だからそんな事は夢のまた夢。止まるときは死んだ時ね。それに帰る場所はあるよ?」
そう語る彼女を鼻で笑って俺は黙ってタバコに火をつける。

そんな俺を黙って見つめる彼女と目線が合った時、彼女はニッコリと笑った。
「ちゃんと、ここには帰ってくるでしょう?」
そう言いながら。



「ねえ、阿近。何だかすごく眠いの。今日はここで寝て帰ってもいい?」
「ああ、勝手にしろよ。

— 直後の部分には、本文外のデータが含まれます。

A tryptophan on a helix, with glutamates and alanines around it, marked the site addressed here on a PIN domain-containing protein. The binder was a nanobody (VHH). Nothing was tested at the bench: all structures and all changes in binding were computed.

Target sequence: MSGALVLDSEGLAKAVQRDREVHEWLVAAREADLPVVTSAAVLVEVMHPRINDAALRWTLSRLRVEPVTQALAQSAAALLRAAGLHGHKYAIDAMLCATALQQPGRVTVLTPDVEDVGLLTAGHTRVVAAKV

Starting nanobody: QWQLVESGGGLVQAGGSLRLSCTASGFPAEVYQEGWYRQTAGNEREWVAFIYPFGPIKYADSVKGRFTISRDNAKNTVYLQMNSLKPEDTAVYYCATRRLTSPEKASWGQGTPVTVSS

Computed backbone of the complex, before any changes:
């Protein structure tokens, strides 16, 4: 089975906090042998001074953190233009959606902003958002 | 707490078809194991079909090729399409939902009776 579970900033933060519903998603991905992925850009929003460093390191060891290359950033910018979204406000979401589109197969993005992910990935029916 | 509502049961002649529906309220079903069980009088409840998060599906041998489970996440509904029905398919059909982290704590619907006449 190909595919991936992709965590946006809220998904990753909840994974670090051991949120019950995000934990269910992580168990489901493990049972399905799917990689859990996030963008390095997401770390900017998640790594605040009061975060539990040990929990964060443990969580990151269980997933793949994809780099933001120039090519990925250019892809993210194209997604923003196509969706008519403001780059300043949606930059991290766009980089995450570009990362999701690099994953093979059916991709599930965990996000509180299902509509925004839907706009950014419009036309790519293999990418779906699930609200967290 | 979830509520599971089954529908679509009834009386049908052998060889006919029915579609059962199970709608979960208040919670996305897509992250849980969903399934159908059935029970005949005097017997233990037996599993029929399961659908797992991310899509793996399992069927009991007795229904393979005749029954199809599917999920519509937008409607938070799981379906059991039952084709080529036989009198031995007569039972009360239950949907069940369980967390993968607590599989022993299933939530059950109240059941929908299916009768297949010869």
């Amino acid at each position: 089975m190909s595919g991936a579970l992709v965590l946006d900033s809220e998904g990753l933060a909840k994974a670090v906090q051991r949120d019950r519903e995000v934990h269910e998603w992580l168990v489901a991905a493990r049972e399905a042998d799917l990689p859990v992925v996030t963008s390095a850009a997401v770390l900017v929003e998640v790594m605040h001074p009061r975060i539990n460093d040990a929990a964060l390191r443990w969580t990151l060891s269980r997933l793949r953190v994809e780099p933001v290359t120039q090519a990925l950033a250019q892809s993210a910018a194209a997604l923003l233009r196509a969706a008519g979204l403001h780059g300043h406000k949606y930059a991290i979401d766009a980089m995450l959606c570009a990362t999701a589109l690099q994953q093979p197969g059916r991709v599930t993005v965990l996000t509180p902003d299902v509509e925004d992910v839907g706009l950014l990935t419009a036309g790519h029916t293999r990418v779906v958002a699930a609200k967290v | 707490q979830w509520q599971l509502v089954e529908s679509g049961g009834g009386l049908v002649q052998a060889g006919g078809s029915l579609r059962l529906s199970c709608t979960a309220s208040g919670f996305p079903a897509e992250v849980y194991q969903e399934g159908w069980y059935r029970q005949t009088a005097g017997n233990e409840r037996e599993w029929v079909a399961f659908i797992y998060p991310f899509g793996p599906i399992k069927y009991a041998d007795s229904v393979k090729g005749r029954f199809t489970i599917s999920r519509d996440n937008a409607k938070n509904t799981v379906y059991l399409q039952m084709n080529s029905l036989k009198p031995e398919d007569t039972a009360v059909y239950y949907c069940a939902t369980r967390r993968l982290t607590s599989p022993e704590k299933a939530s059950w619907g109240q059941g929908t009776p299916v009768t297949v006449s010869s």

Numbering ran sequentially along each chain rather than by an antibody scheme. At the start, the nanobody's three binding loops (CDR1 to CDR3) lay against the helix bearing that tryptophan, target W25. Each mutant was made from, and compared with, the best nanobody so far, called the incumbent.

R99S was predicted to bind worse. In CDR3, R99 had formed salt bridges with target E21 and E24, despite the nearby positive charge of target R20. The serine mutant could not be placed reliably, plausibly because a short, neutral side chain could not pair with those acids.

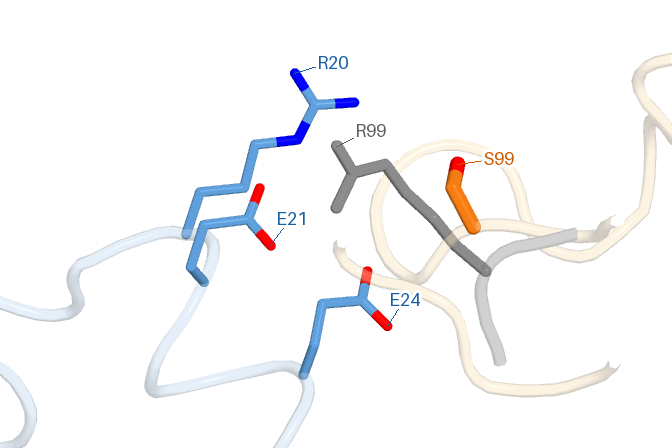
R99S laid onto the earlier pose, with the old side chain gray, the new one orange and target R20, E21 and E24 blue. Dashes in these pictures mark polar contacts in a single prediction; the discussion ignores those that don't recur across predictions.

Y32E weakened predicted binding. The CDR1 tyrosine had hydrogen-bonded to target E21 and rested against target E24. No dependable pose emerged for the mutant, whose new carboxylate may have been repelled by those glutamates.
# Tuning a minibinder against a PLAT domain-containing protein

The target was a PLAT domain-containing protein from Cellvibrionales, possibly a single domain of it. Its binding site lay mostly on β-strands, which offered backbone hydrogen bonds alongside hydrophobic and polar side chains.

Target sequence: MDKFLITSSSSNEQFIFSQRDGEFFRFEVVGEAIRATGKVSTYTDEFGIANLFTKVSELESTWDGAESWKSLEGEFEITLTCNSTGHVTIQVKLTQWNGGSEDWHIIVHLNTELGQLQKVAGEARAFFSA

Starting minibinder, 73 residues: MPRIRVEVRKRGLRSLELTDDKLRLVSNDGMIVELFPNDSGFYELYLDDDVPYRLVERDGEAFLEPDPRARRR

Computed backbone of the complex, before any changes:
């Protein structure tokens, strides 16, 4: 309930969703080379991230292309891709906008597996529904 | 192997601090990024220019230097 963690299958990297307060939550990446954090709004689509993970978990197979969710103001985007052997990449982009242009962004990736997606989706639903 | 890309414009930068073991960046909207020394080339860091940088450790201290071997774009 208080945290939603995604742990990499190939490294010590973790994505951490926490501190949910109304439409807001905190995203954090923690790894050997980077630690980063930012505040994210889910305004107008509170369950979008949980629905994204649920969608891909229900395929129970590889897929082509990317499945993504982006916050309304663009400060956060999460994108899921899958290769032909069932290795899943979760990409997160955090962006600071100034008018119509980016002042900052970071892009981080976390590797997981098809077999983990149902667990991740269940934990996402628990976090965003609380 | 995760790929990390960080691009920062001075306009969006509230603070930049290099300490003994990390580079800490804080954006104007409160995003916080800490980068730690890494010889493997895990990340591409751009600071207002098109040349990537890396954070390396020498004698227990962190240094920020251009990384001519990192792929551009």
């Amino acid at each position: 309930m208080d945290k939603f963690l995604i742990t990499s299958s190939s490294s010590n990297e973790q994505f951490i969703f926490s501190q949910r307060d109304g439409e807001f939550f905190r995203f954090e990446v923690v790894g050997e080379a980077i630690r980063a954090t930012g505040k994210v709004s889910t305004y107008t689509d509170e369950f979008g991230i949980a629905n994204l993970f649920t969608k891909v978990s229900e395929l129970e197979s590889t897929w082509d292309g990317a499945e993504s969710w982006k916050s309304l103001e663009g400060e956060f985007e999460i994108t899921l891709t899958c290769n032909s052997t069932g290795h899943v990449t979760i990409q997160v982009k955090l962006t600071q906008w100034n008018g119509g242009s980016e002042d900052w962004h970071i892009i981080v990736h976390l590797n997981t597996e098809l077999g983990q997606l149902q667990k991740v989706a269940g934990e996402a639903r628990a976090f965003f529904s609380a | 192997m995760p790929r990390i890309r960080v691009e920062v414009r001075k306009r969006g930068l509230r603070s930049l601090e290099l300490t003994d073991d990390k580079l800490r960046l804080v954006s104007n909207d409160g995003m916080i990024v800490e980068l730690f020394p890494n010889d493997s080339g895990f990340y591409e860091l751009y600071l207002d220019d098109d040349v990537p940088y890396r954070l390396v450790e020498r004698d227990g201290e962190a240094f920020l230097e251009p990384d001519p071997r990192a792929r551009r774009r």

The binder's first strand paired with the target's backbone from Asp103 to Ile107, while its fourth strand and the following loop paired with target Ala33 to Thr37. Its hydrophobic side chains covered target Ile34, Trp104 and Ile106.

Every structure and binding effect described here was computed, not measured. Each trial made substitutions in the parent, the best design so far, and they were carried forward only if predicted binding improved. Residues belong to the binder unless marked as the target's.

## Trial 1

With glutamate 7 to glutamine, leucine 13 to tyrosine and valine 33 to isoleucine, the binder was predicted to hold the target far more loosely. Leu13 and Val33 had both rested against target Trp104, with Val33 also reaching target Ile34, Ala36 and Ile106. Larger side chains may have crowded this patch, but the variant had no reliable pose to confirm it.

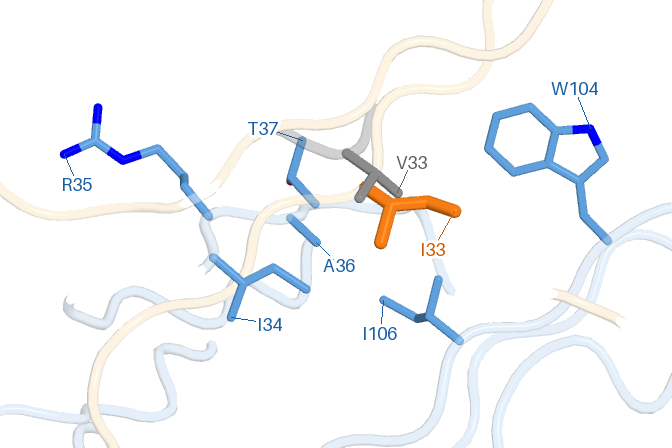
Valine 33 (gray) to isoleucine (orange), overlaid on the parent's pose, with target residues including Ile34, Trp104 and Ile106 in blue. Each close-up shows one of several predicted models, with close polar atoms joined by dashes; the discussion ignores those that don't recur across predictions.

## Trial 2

」
彼女は落ちかけているまぶたを無理にこじ開けようとしながらそういった。
俺の言葉に安心したのか、煙草を吸い終える頃には彼女はぐっすりと眠っていて規則正しく胸を上下させている。安心しきっている寝顔はまるで子どもだ。

俺は台所の小瓶を思い浮かべてにやりと笑った。
一口二口飲めばその効果を充分に発揮するというのに彼女はそれを飲み干した。ペットボトルの中に溶かし込んだ、俺の愛を飲み干した。どうなるかは俺にも分からない。


女なんて掃いて捨てるほどいる。幸い苦労したことだってない。
だけどどうしても彼女がいいんだ。
俺は彼女の足首に重たい足枷をはめ、ベットの脚と繋ぐ。

泳ぎをやめた回遊魚が、結果として死を迎えるとしても、それでも彼女をここに留めておきたい。
誰の目にも触れることなく、俺からの愛だけで生きていけばいい。
こんなどうしようもない女をこんな手段でつなぎ止めようとする俺の方がよっぽど病気だ。

ああ俺も眠い。
目線の端に水槽をおき、耳元でそっと囁いて何も知らずに薄く笑いを浮かべる彼女の唇にキスをする。
そして俺も隣でまぶたをそっと落とした。
水槽だけがこの部屋に妖しく光っていた。